其中最具代表性的一幅作品就是《渡》,这幅《渡》开始于1997年,完成于2001年,画面中有40多个人物。最终完稿尺寸达到2×3.7米,是于小冬作品中尺寸最大、用时最长、付出心血最多的作品。

这幅作品的解读并不难。情节清楚,只是藏族牧民在桑叶寺渡口乘船过江去对岸桑耶寺朝拜的一个场面;构图简洁,大三角的构图具有很强的视角冲击力;人物结实,无一人模糊,无一笔敷衍,无一处虚情假意;寓意深远,人物的寂静肃穆和对岸的一片金光使人自然联想起彼岸和此岸、现实和理想、物质和精神等等的命题。这是于小冬从情感上对西藏这片热土的献辞,从技法上对古典精神的致敬,从时间上对过往生活的回眸。

但这幅作品却让人的目光久久无法离开。那些写实的人物真实的让人有些恍惚,那些简单的愿望表达的那么充分却又让人不愿提及,你反而愿意闭上眼睛去看,去想,去倾听。那一刻,人生苦短,信念永恒。

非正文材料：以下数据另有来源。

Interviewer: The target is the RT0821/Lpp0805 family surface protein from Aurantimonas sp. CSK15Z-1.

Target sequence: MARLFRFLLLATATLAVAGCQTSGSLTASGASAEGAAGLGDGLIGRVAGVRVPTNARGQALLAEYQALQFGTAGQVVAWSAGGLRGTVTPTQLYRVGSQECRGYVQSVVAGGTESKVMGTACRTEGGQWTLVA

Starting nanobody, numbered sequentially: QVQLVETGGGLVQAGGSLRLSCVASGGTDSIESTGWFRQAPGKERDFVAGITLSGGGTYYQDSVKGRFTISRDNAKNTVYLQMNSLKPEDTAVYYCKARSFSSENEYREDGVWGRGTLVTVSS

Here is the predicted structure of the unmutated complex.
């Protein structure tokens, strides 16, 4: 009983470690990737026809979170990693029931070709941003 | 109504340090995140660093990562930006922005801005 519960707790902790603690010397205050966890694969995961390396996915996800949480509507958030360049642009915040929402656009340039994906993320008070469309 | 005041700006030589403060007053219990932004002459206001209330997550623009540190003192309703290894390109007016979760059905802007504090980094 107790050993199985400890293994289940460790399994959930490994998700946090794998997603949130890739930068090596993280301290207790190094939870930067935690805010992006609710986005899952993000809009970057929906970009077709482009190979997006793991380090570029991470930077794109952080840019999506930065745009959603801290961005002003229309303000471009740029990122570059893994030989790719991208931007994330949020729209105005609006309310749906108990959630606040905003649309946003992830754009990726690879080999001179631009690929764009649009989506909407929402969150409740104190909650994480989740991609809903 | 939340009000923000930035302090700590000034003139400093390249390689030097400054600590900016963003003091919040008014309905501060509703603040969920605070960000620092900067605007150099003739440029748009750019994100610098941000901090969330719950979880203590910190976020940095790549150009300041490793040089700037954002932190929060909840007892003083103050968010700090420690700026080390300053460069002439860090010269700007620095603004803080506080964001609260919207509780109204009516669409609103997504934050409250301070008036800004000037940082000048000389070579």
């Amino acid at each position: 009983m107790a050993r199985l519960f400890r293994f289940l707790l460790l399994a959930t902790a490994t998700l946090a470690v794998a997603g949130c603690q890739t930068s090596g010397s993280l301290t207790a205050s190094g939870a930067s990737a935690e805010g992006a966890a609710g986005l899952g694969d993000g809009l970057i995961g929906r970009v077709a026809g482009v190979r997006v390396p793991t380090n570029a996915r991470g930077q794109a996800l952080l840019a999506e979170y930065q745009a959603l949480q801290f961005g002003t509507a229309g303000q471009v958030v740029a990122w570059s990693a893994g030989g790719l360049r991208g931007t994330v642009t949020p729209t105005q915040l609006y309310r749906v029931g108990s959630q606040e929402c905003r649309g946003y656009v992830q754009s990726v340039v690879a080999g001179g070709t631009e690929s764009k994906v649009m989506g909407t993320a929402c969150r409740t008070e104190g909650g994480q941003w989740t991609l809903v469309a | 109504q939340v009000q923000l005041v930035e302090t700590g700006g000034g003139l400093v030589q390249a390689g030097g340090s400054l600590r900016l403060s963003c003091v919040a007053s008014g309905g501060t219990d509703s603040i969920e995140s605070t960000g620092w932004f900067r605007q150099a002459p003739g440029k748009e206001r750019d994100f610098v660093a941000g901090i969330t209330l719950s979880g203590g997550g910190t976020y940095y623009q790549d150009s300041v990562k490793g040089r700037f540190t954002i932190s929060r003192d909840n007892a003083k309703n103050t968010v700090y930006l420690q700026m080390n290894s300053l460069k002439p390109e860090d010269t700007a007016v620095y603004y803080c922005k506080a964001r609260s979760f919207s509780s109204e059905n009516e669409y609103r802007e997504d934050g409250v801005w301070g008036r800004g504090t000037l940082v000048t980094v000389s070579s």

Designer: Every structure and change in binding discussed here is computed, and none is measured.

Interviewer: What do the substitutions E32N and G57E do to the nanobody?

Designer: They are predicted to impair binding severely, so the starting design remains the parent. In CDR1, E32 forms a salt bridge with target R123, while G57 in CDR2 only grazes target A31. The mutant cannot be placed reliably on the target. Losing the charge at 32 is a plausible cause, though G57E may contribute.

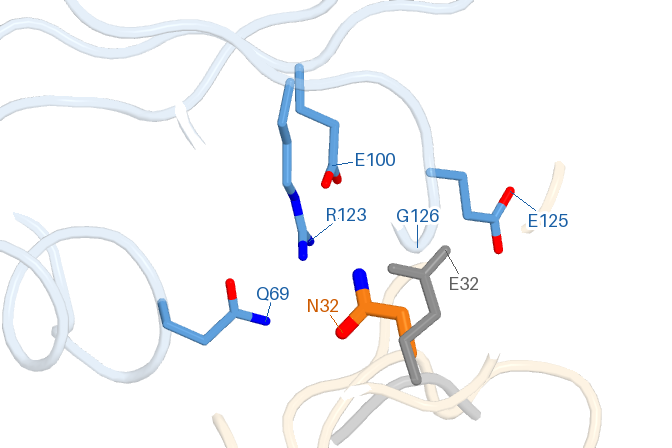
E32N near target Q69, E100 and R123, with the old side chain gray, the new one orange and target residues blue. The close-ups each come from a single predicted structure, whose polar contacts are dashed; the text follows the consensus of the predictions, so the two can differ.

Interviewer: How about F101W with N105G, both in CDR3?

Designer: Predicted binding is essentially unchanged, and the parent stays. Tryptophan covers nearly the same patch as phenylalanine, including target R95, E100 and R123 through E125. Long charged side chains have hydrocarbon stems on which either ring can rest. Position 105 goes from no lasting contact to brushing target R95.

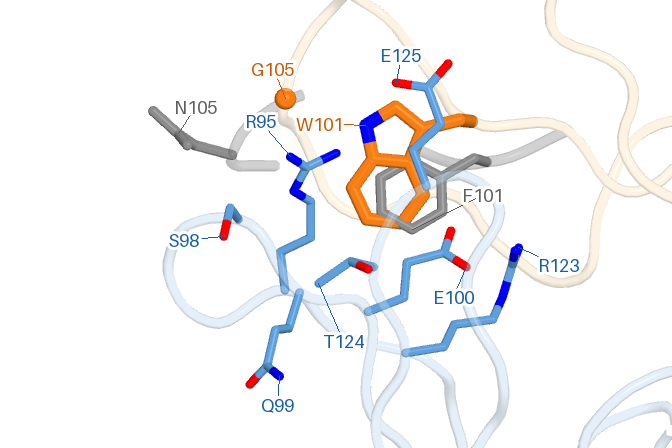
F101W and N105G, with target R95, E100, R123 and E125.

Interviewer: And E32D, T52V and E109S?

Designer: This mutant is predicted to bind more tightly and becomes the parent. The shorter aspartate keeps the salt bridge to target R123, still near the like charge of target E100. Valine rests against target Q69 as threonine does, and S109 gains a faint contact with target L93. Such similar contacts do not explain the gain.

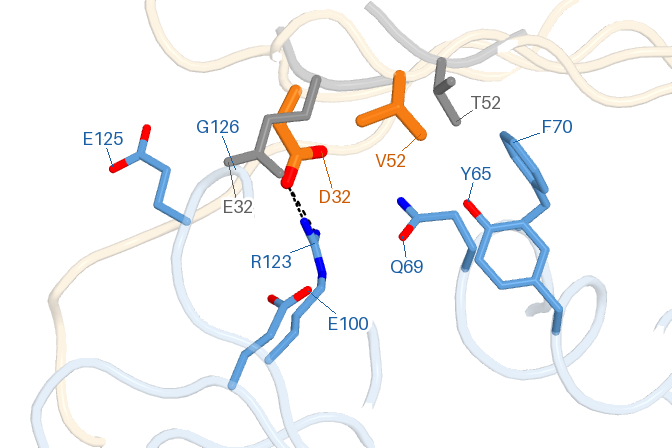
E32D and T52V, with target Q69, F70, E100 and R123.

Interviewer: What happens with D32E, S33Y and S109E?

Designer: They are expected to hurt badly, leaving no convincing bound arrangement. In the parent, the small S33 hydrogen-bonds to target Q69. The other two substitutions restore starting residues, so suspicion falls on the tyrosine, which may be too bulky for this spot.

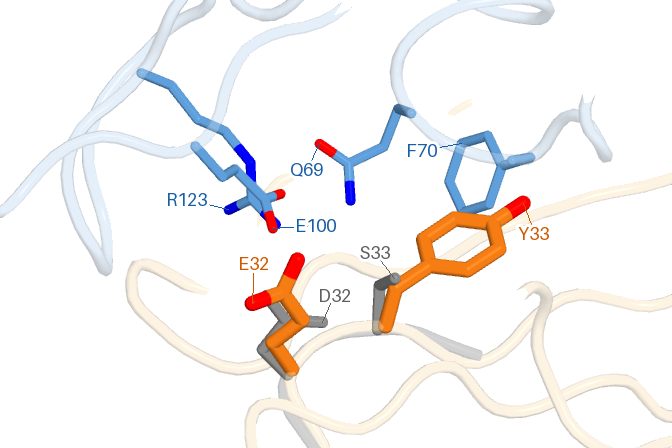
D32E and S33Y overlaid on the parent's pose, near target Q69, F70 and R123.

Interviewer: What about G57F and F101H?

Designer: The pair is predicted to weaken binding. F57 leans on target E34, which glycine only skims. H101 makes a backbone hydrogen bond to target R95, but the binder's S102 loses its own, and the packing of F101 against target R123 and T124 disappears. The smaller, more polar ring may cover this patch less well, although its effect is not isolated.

你可以感知到那种庄严,你可以听到那种寒冷,你可以触到那份忠诚,你可以在这种过于有序的秩序中抽身面对自我……于小冬以一个唯物的笔触画出了一个个唯灵的庄严心像和无上世界,这正是于小冬西藏题材油画作品的独有风格,它以融入这片土地的热忱和灵魂与每一张脸交流着,早已不是旁观者,而是局中人。


那个胸怀理想的老师

于小冬不光是个情深意重的油画家,也是个胸怀赤诚理想的老师。

虽然理想主义的时代已经过去,但对于小冬来说,理想早已在他的心中成长为大树,不可动摇。这棵树已从他的内心分成两股枝杈,一股是他的西藏,一股是他的学生。这正是于小冬的纯粹之处,西藏是他的理想之光,如今他又把这光反射在了他的学生身上。这亦是于小冬这个人和他的艺术对今天这个时代别有价值的对照和影射。

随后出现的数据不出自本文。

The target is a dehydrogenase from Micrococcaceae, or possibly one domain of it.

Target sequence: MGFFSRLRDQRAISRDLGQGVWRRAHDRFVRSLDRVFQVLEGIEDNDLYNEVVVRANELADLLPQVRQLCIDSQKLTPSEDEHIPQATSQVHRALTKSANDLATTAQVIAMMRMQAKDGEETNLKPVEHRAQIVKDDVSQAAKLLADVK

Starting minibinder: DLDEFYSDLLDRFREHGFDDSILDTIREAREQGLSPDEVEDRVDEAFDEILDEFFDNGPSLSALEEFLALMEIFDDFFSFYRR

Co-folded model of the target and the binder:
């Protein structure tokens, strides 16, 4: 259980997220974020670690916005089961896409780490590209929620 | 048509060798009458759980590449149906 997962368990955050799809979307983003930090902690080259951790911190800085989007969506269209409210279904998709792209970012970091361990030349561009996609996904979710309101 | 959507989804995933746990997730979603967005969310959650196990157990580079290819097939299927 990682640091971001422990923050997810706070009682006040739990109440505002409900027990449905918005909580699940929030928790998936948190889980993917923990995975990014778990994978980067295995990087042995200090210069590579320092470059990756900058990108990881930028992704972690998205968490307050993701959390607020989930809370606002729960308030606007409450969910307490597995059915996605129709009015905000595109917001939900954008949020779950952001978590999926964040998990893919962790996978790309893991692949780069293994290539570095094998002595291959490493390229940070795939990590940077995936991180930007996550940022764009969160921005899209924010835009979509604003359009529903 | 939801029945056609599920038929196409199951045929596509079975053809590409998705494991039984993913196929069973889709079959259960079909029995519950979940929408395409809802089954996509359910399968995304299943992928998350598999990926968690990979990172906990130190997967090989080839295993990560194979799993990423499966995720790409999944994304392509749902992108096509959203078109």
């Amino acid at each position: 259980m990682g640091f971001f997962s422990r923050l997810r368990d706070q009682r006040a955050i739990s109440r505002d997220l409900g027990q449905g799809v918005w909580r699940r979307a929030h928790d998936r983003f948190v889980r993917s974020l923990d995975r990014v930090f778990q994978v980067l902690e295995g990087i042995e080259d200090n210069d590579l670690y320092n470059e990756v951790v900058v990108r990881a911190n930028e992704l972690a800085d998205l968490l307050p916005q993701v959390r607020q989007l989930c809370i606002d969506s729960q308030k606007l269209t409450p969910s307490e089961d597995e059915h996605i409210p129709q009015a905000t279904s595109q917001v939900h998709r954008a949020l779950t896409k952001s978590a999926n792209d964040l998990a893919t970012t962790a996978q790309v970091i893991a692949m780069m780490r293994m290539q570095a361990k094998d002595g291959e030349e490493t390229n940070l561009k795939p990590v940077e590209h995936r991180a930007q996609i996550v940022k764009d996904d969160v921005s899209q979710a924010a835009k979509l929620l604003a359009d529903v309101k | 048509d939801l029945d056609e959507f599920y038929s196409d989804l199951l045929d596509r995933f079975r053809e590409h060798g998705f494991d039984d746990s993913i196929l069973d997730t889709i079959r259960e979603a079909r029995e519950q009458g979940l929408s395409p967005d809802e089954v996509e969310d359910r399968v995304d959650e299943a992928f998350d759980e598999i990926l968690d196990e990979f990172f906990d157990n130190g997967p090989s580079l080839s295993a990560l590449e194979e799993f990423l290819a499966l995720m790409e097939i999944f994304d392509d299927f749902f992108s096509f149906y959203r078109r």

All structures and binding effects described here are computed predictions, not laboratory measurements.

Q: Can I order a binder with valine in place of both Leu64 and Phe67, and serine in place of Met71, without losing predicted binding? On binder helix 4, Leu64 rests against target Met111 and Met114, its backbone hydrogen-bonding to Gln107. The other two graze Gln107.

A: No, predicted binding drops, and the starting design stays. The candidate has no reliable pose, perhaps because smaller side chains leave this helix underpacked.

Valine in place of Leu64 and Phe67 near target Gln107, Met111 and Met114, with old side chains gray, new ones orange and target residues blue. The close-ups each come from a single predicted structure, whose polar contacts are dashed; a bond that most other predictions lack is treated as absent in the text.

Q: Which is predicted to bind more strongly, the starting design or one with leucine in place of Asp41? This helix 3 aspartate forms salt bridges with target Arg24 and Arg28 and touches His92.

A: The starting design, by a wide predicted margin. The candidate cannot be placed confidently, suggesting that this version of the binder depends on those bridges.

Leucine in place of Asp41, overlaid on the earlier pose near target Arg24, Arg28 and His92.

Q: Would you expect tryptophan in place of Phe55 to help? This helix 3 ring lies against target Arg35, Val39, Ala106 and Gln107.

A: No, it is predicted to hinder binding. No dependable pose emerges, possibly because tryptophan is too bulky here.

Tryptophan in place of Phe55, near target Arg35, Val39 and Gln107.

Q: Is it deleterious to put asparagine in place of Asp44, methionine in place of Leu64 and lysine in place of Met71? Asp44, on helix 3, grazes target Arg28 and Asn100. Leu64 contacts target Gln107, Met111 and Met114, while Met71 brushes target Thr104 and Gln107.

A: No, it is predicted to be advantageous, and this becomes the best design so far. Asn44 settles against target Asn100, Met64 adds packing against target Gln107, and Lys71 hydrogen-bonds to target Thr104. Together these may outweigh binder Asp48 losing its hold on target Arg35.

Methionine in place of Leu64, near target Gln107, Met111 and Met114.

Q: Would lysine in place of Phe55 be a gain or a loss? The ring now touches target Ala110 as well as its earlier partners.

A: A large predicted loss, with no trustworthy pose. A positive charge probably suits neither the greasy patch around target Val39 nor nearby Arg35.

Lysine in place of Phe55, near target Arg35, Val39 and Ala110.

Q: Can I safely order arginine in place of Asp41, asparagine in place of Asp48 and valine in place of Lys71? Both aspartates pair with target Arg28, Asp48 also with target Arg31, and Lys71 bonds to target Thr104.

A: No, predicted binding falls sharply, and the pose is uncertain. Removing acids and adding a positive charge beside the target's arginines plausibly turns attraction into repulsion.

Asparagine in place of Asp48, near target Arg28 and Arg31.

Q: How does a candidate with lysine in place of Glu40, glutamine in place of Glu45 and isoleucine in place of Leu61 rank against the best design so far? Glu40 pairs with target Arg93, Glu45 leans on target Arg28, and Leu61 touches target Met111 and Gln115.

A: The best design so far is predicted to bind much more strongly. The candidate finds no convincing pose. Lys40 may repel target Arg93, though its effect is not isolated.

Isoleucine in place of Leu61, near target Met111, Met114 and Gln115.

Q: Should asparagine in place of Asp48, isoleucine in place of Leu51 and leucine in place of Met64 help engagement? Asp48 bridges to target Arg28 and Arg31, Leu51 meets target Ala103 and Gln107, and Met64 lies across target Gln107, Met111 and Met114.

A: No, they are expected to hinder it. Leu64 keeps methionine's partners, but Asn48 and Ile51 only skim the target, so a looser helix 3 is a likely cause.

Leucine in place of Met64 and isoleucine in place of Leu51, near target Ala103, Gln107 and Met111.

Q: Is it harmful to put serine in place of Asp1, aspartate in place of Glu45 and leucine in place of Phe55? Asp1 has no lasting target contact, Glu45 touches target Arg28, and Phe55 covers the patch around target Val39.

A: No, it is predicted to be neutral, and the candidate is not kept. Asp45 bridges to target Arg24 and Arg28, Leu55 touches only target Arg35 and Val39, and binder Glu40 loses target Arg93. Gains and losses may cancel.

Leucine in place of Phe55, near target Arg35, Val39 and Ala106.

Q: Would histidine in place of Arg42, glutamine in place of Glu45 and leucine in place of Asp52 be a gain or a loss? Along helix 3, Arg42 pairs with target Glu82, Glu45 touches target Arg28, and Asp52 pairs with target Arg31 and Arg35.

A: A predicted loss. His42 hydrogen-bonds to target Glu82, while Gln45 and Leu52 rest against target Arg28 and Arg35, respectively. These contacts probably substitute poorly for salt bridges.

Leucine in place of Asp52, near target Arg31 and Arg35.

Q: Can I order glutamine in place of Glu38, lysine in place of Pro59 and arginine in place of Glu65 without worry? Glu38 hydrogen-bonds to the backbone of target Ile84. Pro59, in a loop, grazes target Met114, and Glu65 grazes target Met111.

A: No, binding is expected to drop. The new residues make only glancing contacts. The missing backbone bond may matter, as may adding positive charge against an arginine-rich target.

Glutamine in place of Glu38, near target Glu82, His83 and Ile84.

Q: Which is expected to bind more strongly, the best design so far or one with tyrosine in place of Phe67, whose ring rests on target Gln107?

没有这种理想,离开西藏的于小冬是他自己;而有了这种理想,于小冬的西藏再也不是他一个人的资源。

这样,我们就不难理解,为什么于小冬能花费大量时间写作《藏传佛教绘画史》。写作的付出远胜于绘画,尤其是在西藏荒凉的高原寻觅那些未见天日的洞窟壁画。于小冬多次自驾车进出阿里,其中的甘苦已不能用危险和艰辛来形容。从1997年考察到2006年此书出版,假设用同等的时间折算,不知于小冬可以画出多少精彩的作品。但编书的价值又远胜于画。他把个人不可再现的现场和生命体悟传达给了更多的人,给后来者开辟了更多的方便法门,这何尝不是一种传道和授业?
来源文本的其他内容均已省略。